**TASK TO CARRY OUT:** Every line containing the word "cholerae" must be pulled from the records.

**AVAILABLE RECORDS:**
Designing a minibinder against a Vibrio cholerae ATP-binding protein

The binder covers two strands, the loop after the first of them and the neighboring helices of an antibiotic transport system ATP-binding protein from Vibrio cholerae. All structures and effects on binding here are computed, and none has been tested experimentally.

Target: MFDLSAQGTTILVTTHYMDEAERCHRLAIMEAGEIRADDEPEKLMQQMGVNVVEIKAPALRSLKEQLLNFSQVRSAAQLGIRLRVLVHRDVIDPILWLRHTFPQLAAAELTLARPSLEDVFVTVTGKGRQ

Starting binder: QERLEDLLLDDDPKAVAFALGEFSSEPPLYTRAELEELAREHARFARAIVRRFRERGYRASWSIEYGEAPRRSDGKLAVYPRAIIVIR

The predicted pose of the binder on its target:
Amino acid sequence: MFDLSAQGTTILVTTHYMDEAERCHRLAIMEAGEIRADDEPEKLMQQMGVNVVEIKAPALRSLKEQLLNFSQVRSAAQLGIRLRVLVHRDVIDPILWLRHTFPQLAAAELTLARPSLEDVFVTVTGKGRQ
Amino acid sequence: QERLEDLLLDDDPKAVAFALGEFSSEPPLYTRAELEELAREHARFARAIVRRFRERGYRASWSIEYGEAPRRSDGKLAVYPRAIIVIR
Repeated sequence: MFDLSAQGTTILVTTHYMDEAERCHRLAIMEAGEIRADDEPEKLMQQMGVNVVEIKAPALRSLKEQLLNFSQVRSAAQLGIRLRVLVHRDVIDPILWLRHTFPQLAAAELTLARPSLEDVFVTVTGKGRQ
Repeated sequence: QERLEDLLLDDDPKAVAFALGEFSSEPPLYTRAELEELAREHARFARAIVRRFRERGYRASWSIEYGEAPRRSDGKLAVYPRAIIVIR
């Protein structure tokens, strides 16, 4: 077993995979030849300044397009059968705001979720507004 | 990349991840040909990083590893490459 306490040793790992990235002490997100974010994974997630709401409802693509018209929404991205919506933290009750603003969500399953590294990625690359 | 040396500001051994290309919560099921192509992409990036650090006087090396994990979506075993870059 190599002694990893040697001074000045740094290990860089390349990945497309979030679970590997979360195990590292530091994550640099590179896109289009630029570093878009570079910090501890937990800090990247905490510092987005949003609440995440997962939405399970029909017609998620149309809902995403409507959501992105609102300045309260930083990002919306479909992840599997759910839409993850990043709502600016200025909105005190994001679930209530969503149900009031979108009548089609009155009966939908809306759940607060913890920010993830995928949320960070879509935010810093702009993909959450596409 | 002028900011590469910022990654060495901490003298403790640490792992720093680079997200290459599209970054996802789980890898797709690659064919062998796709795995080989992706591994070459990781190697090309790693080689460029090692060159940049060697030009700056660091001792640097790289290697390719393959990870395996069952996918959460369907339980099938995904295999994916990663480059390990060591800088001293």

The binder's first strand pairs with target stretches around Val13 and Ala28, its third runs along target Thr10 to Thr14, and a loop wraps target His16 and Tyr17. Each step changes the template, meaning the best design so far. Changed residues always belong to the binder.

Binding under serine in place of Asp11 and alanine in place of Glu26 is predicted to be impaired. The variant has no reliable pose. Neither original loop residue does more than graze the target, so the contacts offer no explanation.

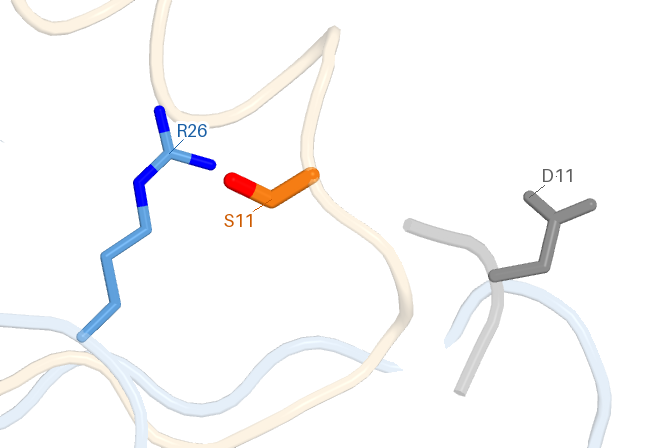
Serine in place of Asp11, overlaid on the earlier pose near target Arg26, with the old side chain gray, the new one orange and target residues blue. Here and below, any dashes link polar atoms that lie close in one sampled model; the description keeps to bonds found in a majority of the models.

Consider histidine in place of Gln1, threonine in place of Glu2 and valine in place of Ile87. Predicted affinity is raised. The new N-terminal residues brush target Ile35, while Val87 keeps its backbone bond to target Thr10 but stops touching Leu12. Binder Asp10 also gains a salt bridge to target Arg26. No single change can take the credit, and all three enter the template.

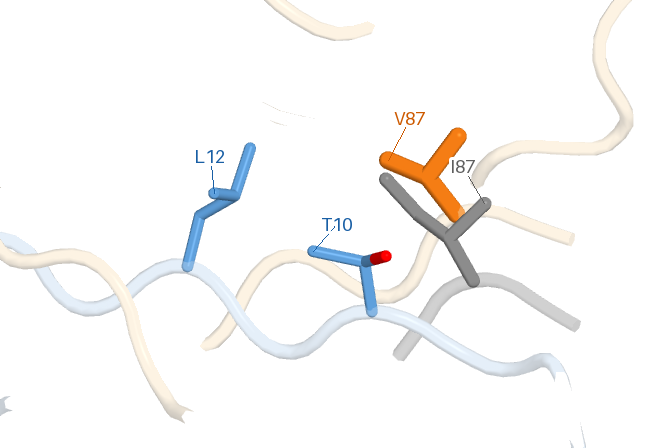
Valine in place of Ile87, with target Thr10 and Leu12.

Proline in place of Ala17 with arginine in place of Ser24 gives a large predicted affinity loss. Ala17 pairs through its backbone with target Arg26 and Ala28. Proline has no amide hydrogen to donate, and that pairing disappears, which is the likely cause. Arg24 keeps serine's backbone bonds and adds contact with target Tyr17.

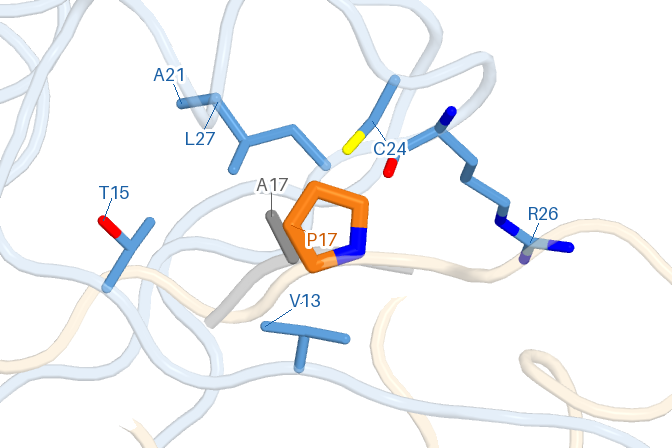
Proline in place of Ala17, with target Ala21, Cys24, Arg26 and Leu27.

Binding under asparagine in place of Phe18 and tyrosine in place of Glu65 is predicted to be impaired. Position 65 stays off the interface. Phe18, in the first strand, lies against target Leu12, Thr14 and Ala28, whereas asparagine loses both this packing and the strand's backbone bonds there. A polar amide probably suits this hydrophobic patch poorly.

**FINAL ANSWER:**
Designing a minibinder against a Vibrio cholerae ATP-binding protein
The binder covers two strands, the loop after the first of them and the neighboring helices of an antibiotic transport system ATP-binding protein from Vibrio cholerae. All structures and effects on binding here are computed, and none has been tested experimentally.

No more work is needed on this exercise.